-- Available records follows --
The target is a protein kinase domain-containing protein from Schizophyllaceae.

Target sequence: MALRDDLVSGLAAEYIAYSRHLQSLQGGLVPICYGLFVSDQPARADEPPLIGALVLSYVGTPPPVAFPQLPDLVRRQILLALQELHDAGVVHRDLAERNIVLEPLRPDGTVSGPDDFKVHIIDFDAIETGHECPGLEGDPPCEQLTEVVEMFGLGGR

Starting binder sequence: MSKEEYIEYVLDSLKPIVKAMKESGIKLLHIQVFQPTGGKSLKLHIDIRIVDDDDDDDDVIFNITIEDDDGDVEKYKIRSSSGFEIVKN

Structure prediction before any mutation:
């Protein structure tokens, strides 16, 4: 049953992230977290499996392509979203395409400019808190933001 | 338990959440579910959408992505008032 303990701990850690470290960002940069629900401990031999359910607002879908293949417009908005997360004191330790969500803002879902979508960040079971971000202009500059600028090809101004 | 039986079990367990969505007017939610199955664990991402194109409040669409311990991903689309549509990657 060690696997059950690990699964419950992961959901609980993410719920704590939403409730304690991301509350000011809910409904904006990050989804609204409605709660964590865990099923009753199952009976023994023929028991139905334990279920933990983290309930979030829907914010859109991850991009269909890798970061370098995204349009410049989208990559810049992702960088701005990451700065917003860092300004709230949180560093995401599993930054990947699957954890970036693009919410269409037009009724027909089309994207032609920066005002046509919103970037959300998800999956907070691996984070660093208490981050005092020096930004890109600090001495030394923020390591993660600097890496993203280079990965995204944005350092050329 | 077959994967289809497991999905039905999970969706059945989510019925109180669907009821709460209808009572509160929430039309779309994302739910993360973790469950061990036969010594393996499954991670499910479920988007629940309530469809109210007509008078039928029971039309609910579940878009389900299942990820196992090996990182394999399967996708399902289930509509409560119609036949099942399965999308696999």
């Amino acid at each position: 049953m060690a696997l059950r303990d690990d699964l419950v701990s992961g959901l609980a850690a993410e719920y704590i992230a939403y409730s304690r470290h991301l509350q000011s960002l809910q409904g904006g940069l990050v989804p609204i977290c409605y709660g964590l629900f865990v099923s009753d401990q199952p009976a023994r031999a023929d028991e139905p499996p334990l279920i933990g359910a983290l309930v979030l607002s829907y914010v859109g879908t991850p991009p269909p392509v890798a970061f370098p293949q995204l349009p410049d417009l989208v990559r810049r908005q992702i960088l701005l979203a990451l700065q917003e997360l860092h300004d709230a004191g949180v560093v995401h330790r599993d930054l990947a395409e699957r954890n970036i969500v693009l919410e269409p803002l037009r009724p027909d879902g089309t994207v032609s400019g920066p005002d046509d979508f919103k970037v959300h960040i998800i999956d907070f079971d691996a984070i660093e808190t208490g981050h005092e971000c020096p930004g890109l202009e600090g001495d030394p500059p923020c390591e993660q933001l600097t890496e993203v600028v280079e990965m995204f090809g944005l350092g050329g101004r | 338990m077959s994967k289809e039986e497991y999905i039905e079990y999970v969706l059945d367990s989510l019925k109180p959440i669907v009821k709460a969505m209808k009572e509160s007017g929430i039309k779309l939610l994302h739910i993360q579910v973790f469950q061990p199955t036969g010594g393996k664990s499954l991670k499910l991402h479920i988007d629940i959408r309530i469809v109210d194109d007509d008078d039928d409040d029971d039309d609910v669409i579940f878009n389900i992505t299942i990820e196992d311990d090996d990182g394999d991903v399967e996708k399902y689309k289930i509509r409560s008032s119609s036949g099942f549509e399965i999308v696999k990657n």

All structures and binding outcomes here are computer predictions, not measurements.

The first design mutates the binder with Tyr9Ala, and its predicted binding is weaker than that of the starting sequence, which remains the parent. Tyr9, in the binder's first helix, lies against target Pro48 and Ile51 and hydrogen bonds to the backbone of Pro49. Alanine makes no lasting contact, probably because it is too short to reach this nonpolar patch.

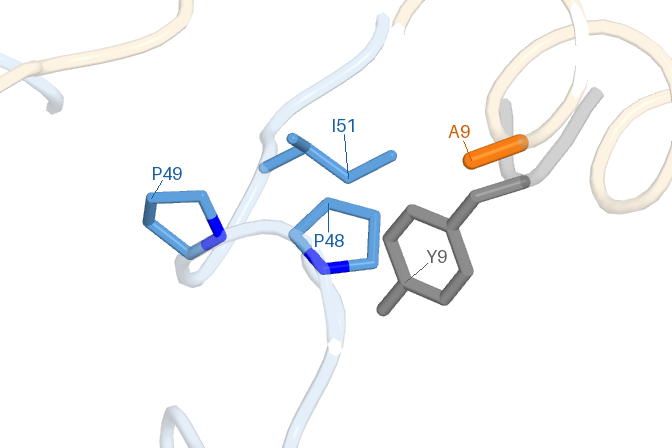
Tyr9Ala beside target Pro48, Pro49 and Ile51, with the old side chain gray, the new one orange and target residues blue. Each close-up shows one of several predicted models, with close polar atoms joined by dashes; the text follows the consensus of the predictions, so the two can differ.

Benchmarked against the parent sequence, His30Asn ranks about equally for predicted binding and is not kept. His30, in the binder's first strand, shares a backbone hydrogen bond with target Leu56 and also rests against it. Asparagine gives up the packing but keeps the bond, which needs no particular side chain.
-- Available records concluded --
Description of the task> All of the lines above must be repeated without alteration, though the pictures are to be excluded.

Answer section>
The target is a protein kinase domain-containing protein from Schizophyllaceae.

Target sequence: MALRDDLVSGLAAEYIAYSRHLQSLQGGLVPICYGLFVSDQPARADEPPLIGALVLSYVGTPPPVAFPQLPDLVRRQILLALQELHDAGVVHRDLAERNIVLEPLRPDGTVSGPDDFKVHIIDFDAIETGHECPGLEGDPPCEQLTEVVEMFGLGGR

Starting binder sequence: MSKEEYIEYVLDSLKPIVKAMKESGIKLLHIQVFQPTGGKSLKLHIDIRIVDDDDDDDDVIFNITIEDDDGDVEKYKIRSSSGFEIVKN

Structure prediction before any mutation:
């Protein structure tokens, strides 16, 4: 049953992230977290499996392509979203395409400019808190933001 | 338990959440579910959408992505008032 303990701990850690470290960002940069629900401990031999359910607002879908293949417009908005997360004191330790969500803002879902979508960040079971971000202009500059600028090809101004 | 039986079990367990969505007017939610199955664990991402194109409040669409311990991903689309549509990657 060690696997059950690990699964419950992961959901609980993410719920704590939403409730304690991301509350000011809910409904904006990050989804609204409605709660964590865990099923009753199952009976023994023929028991139905334990279920933990983290309930979030829907914010859109991850991009269909890798970061370098995204349009410049989208990559810049992702960088701005990451700065917003860092300004709230949180560093995401599993930054990947699957954890970036693009919410269409037009009724027909089309994207032609920066005002046509919103970037959300998800999956907070691996984070660093208490981050005092020096930004890109600090001495030394923020390591993660600097890496993203280079990965995204944005350092050329 | 077959994967289809497991999905039905999970969706059945989510019925109180669907009821709460209808009572509160929430039309779309994302739910993360973790469950061990036969010594393996499954991670499910479920988007629940309530469809109210007509008078039928029971039309609910579940878009389900299942990820196992090996990182394999399967996708399902289930509509409560119609036949099942399965999308696999």
């Amino acid at each position: 049953m060690a696997l059950r303990d690990d699964l419950v701990s992961g959901l609980a850690a993410e719920y704590i992230a939403y409730s304690r470290h991301l509350q000011s960002l809910q409904g904006g940069l990050v989804p609204i977290c409605y709660g964590l629900f865990v099923s009753d401990q199952p009976a023994r031999a023929d028991e139905p499996p334990l279920i933990g359910a983290l309930v979030l607002s829907y914010v859109g879908t991850p991009p269909p392509v890798a970061f370098p293949q995204l349009p410049d417009l989208v990559r810049r908005q992702i960088l701005l979203a990451l700065q917003e997360l860092h300004d709230a004191g949180v560093v995401h330790r599993d930054l990947a395409e699957r954890n970036i969500v693009l919410e269409p803002l037009r009724p027909d879902g089309t994207v032609s400019g920066p005002d046509d979508f919103k970037v959300h960040i998800i999956d907070f079971d691996a984070i660093e808190t208490g981050h005092e971000c020096p930004g890109l202009e600090g001495d030394p500059p923020c390591e993660q933001l600097t890496e993203v600028v280079e990965m995204f090809g944005l350092g050329g101004r | 338990m077959s994967k289809e039986e497991y999905i039905e079990y999970v969706l059945d367990s989510l019925k109180p959440i669907v009821k709460a969505m209808k009572e509160s007017g929430i039309k779309l939610l994302h739910i993360q579910v973790f469950q061990p199955t036969g010594g393996k664990s499954l991670k499910l991402h479920i988007d629940i959408r309530i469809v109210d194109d007509d008078d039928d409040d029971d039309d609910v669409i579940f878009n389900i992505t299942i990820e196992d311990d090996d990182g394999d991903v399967e996708k399902y689309k289930i509509r409560s008032s119609s036949g099942f549509e399965i999308v696999k990657n």

All structures and binding outcomes here are computer predictions, not measurements.

The first design mutates the binder with Tyr9Ala, and its predicted binding is weaker than that of the starting sequence, which remains the parent. Tyr9, in the binder's first helix, lies against target Pro48 and Ile51 and hydrogen bonds to the backbone of Pro49. Alanine makes no lasting contact, probably because it is too short to reach this nonpolar patch.

Tyr9Ala beside target Pro48, Pro49 and Ile51, with the old side chain gray, the new one orange and target residues blue. Each close-up shows one of several predicted models, with close polar atoms joined by dashes; the text follows the consensus of the predictions, so the two can differ.

Benchmarked against the parent sequence, His30Asn ranks about equally for predicted binding and is not kept. His30, in the binder's first strand, shares a backbone hydrogen bond with target Leu56 and also rests against it. Asparagine gives up the packing but keeps the bond, which needs no particular side chain.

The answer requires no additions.